## Aim of the task:
Only the lines below, from the one with "Biochemist: And heavy" through the one with "Light W95H with", are to be written out, exactly.

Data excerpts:

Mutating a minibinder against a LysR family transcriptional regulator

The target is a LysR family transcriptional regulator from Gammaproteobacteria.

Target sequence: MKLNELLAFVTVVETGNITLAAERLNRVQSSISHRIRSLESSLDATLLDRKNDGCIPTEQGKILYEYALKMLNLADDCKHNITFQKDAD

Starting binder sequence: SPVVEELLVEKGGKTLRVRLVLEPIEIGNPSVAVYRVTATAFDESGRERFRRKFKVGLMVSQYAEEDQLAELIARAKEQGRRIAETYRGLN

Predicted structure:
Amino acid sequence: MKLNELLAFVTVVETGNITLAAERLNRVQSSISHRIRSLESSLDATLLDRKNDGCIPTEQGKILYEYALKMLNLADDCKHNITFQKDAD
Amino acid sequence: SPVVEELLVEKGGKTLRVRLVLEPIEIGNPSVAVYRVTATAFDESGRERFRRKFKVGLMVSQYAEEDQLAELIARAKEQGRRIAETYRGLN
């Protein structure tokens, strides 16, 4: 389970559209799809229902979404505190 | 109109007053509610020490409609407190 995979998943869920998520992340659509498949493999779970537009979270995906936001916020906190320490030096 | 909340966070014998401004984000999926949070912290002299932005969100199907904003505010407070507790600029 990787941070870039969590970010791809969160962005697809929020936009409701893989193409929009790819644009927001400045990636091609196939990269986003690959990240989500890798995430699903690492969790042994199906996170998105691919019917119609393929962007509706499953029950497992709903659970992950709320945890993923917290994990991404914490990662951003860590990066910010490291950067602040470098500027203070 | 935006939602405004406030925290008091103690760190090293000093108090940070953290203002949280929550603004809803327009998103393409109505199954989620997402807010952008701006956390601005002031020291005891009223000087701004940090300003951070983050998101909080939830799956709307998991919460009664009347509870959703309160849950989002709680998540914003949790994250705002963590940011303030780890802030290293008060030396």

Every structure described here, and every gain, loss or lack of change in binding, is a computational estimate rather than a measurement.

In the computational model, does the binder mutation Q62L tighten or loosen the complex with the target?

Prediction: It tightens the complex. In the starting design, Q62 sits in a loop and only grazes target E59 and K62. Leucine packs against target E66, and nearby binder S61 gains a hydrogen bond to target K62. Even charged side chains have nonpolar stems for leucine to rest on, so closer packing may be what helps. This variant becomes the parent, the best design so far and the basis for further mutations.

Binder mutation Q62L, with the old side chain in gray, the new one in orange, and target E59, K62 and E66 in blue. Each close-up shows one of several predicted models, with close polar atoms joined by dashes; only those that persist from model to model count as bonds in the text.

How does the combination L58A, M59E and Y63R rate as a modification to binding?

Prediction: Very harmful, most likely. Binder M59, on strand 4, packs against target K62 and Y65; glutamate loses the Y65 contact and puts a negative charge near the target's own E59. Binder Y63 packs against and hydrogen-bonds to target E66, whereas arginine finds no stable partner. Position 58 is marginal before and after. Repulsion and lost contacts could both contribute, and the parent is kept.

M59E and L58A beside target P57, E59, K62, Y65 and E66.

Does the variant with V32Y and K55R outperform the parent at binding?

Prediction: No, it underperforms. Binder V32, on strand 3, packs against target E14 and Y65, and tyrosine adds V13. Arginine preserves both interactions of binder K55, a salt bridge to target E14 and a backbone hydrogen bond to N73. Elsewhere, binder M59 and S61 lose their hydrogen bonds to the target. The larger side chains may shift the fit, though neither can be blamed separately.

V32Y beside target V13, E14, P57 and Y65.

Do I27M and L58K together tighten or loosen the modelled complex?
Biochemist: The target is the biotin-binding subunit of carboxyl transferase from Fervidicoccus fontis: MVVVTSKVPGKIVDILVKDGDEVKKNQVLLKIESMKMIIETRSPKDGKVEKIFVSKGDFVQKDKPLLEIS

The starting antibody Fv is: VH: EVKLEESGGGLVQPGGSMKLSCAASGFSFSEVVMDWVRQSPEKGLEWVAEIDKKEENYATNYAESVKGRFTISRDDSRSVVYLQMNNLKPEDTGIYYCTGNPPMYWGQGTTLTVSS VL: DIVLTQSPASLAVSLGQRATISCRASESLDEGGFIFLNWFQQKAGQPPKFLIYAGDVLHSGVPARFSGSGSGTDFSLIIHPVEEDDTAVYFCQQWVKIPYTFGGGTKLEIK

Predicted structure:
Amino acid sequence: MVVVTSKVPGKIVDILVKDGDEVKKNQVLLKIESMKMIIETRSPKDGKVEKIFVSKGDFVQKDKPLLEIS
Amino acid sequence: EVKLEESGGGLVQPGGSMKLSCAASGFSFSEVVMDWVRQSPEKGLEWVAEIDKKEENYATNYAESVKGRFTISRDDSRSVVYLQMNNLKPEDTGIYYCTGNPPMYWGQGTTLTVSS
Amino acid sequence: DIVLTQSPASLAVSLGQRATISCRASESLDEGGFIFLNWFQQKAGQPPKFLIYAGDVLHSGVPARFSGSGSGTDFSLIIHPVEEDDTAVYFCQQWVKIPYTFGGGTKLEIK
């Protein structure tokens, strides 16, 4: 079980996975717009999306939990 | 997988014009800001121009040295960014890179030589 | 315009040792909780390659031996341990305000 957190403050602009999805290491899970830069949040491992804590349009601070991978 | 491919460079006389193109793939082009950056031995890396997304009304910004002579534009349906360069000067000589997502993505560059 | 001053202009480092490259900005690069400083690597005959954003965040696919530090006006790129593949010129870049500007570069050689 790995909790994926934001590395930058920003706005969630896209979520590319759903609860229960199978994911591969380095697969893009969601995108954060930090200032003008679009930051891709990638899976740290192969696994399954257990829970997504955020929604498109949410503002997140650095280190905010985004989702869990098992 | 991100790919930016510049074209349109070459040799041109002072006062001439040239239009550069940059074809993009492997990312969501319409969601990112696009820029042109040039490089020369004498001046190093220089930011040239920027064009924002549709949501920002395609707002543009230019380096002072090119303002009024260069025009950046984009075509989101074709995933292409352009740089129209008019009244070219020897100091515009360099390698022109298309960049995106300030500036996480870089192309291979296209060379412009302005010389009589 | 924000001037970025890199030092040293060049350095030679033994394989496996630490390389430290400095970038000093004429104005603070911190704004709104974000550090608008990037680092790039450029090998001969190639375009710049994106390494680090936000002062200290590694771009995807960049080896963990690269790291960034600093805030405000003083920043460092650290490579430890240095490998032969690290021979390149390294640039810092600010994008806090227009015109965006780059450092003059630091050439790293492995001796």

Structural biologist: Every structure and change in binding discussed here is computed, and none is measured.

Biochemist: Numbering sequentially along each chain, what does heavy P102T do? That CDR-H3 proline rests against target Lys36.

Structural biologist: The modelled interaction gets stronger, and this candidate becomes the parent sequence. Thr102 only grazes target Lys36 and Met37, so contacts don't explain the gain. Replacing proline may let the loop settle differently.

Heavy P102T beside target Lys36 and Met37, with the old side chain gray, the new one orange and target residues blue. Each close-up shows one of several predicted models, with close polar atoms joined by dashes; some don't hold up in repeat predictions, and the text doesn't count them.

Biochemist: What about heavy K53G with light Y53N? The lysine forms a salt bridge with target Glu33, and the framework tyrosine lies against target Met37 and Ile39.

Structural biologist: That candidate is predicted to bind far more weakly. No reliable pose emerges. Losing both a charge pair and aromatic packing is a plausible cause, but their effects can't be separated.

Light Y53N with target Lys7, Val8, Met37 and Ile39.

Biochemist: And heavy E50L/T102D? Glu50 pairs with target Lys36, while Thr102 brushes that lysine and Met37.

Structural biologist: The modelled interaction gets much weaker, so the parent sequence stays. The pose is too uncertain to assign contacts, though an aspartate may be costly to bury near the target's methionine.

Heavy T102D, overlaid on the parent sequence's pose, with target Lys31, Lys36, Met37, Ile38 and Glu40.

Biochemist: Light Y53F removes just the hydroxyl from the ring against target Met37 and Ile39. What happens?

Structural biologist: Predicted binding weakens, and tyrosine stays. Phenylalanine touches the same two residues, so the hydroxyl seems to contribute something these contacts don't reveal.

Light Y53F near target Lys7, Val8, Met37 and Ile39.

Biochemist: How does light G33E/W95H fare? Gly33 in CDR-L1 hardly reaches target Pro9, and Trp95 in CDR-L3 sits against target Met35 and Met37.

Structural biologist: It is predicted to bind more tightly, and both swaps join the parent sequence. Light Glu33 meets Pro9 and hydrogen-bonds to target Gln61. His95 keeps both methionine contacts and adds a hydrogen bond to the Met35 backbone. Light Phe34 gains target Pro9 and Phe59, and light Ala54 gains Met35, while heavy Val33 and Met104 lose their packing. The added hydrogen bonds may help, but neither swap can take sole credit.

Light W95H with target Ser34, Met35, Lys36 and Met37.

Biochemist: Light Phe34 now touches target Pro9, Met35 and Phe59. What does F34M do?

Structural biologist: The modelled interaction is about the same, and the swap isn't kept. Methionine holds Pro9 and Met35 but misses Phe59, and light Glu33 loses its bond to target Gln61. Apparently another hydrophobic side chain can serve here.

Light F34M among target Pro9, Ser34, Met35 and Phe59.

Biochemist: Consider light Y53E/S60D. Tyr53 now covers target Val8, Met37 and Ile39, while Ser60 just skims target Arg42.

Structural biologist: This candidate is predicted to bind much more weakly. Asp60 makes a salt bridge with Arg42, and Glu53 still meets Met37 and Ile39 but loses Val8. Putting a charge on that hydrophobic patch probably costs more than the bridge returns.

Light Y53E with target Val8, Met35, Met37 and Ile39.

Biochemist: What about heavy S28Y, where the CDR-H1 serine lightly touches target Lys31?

## Answer below:
Biochemist: And heavy E50L/T102D? Glu50 pairs with target Lys36, while Thr102 brushes that lysine and Met37.

Structural biologist: The modelled interaction gets much weaker, so the parent sequence stays. The pose is too uncertain to assign contacts, though an aspartate may be costly to bury near the target's methionine.

Heavy T102D, overlaid on the parent sequence's pose, with target Lys31, Lys36, Met37, Ile38 and Glu40.

Biochemist: Light Y53F removes just the hydroxyl from the ring against target Met37 and Ile39. What happens?

Structural biologist: Predicted binding weakens, and tyrosine stays. Phenylalanine touches the same two residues, so the hydroxyl seems to contribute something these contacts don't reveal.

Light Y53F near target Lys7, Val8, Met37 and Ile39.

Biochemist: How does light G33E/W95H fare? Gly33 in CDR-L1 hardly reaches target Pro9, and Trp95 in CDR-L3 sits against target Met35 and Met37.

Structural biologist: It is predicted to bind more tightly, and both swaps join the parent sequence. Light Glu33 meets Pro9 and hydrogen-bonds to target Gln61. His95 keeps both methionine contacts and adds a hydrogen bond to the Met35 backbone. Light Phe34 gains target Pro9 and Phe59, and light Ala54 gains Met35, while heavy Val33 and Met104 lose their packing. The added hydrogen bonds may help, but neither swap can take sole credit.

Light W95H with target Ser34, Met35, Lys36 and Met37.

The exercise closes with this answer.